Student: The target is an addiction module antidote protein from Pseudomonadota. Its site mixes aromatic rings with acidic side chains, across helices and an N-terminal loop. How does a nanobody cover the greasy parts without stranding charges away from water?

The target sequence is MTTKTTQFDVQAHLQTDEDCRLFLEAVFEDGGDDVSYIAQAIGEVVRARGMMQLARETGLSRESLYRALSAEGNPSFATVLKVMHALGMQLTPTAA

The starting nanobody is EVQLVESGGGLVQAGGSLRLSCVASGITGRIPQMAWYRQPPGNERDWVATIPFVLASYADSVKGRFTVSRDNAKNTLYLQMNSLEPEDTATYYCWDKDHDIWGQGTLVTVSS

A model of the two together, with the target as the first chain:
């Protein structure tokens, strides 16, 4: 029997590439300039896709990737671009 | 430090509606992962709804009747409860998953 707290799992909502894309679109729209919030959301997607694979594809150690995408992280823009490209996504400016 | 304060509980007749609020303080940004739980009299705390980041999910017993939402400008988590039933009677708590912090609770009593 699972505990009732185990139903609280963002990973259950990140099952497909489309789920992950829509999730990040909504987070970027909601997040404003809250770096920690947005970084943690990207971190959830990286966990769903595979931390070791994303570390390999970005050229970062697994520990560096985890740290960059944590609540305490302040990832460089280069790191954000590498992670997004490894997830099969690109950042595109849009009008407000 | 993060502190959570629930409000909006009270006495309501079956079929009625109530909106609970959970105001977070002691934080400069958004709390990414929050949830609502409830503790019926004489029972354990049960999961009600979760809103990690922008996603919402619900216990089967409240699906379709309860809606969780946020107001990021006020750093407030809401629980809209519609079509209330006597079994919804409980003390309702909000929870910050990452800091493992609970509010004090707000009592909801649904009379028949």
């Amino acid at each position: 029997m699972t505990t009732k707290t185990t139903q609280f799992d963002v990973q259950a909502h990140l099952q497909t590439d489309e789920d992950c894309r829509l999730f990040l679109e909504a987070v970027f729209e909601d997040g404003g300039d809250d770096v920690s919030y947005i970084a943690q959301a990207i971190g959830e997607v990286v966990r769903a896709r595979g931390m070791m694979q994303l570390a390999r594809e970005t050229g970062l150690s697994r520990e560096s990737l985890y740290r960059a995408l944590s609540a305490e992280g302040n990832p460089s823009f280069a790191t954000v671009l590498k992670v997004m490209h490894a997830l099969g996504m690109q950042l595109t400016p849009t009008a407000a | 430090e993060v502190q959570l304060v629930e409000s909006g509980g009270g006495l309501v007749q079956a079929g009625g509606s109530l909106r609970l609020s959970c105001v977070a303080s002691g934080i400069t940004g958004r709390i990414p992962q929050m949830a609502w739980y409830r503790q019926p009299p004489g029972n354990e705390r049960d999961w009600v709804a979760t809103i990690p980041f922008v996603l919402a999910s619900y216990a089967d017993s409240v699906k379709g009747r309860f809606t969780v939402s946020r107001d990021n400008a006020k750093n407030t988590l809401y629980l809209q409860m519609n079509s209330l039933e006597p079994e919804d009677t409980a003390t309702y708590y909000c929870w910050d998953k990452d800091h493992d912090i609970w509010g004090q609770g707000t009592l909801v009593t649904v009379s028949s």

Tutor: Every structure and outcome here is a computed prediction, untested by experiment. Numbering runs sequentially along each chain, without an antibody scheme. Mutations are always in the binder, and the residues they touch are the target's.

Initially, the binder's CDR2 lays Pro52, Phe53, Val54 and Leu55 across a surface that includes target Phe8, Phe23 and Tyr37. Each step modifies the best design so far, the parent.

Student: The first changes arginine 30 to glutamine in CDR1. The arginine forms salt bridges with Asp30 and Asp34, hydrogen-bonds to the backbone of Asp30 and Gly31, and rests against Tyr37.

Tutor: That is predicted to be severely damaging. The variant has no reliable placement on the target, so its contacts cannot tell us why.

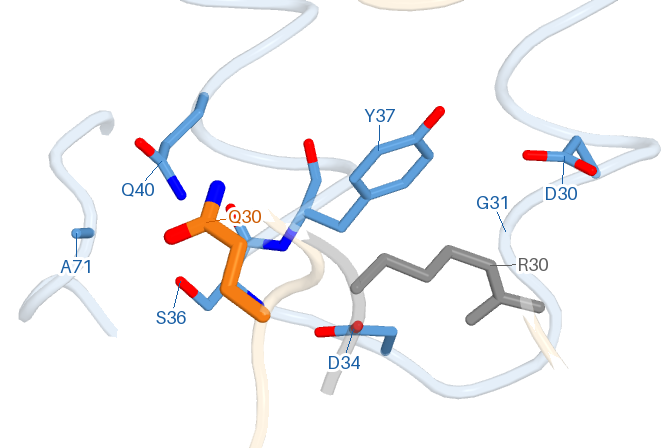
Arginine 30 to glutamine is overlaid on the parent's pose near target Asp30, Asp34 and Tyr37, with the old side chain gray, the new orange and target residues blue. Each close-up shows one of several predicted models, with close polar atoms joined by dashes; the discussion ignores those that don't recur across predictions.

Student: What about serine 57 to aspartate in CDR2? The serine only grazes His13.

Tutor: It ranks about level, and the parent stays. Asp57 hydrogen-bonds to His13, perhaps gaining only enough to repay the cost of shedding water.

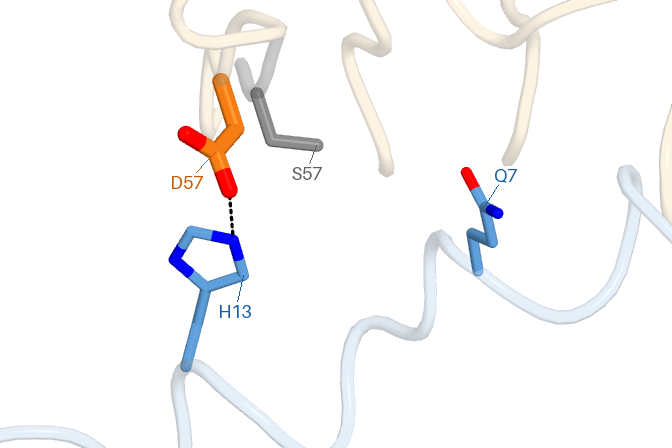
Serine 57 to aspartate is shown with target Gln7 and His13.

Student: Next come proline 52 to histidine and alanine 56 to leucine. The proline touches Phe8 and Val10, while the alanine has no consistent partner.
_ _ _ _
§ **TASK INSTRUCTIONS**
The answer must consist of the entries above, reproduced word for word, without any pictures.

§ **ANSWER**
Student: The target is an addiction module antidote protein from Pseudomonadota. Its site mixes aromatic rings with acidic side chains, across helices and an N-terminal loop. How does a nanobody cover the greasy parts without stranding charges away from water?

The target sequence is MTTKTTQFDVQAHLQTDEDCRLFLEAVFEDGGDDVSYIAQAIGEVVRARGMMQLARETGLSRESLYRALSAEGNPSFATVLKVMHALGMQLTPTAA

The starting nanobody is EVQLVESGGGLVQAGGSLRLSCVASGITGRIPQMAWYRQPPGNERDWVATIPFVLASYADSVKGRFTVSRDNAKNTLYLQMNSLEPEDTATYYCWDKDHDIWGQGTLVTVSS

A model of the two together, with the target as the first chain:
């Protein structure tokens, strides 16, 4: 029997590439300039896709990737671009 | 430090509606992962709804009747409860998953 707290799992909502894309679109729209919030959301997607694979594809150690995408992280823009490209996504400016 | 304060509980007749609020303080940004739980009299705390980041999910017993939402400008988590039933009677708590912090609770009593 699972505990009732185990139903609280963002990973259950990140099952497909489309789920992950829509999730990040909504987070970027909601997040404003809250770096920690947005970084943690990207971190959830990286966990769903595979931390070791994303570390390999970005050229970062697994520990560096985890740290960059944590609540305490302040990832460089280069790191954000590498992670997004490894997830099969690109950042595109849009009008407000 | 993060502190959570629930409000909006009270006495309501079956079929009625109530909106609970959970105001977070002691934080400069958004709390990414929050949830609502409830503790019926004489029972354990049960999961009600979760809103990690922008996603919402619900216990089967409240699906379709309860809606969780946020107001990021006020750093407030809401629980809209519609079509209330006597079994919804409980003390309702909000929870910050990452800091493992609970509010004090707000009592909801649904009379028949």
């Amino acid at each position: 029997m699972t505990t009732k707290t185990t139903q609280f799992d963002v990973q259950a909502h990140l099952q497909t590439d489309e789920d992950c894309r829509l999730f990040l679109e909504a987070v970027f729209e909601d997040g404003g300039d809250d770096v920690s919030y947005i970084a943690q959301a990207i971190g959830e997607v990286v966990r769903a896709r595979g931390m070791m694979q994303l570390a390999r594809e970005t050229g970062l150690s697994r520990e560096s990737l985890y740290r960059a995408l944590s609540a305490e992280g302040n990832p460089s823009f280069a790191t954000v671009l590498k992670v997004m490209h490894a997830l099969g996504m690109q950042l595109t400016p849009t009008a407000a | 430090e993060v502190q959570l304060v629930e409000s909006g509980g009270g006495l309501v007749q079956a079929g009625g509606s109530l909106r609970l609020s959970c105001v977070a303080s002691g934080i400069t940004g958004r709390i990414p992962q929050m949830a609502w739980y409830r503790q019926p009299p004489g029972n354990e705390r049960d999961w009600v709804a979760t809103i990690p980041f922008v996603l919402a999910s619900y216990a089967d017993s409240v699906k379709g009747r309860f809606t969780v939402s946020r107001d990021n400008a006020k750093n407030t988590l809401y629980l809209q409860m519609n079509s209330l039933e006597p079994e919804d009677t409980a003390t309702y708590y909000c929870w910050d998953k990452d800091h493992d912090i609970w509010g004090q609770g707000t009592l909801v009593t649904v009379s028949s």

Tutor: Every structure and outcome here is a computed prediction, untested by experiment. Numbering runs sequentially along each chain, without an antibody scheme. Mutations are always in the binder, and the residues they touch are the target's.

Initially, the binder's CDR2 lays Pro52, Phe53, Val54 and Leu55 across a surface that includes target Phe8, Phe23 and Tyr37. Each step modifies the best design so far, the parent.

Student: The first changes arginine 30 to glutamine in CDR1. The arginine forms salt bridges with Asp30 and Asp34, hydrogen-bonds to the backbone of Asp30 and Gly31, and rests against Tyr37.

Tutor: That is predicted to be severely damaging. The variant has no reliable placement on the target, so its contacts cannot tell us why.

Arginine 30 to glutamine is overlaid on the parent's pose near target Asp30, Asp34 and Tyr37, with the old side chain gray, the new orange and target residues blue. Each close-up shows one of several predicted models, with close polar atoms joined by dashes; the discussion ignores those that don't recur across predictions.

Student: What about serine 57 to aspartate in CDR2? The serine only grazes His13.

Tutor: It ranks about level, and the parent stays. Asp57 hydrogen-bonds to His13, perhaps gaining only enough to repay the cost of shedding water.

Serine 57 to aspartate is shown with target Gln7 and His13.

Student: Next come proline 52 to histidine and alanine 56 to leucine. The proline touches Phe8 and Val10, while the alanine has no consistent partner.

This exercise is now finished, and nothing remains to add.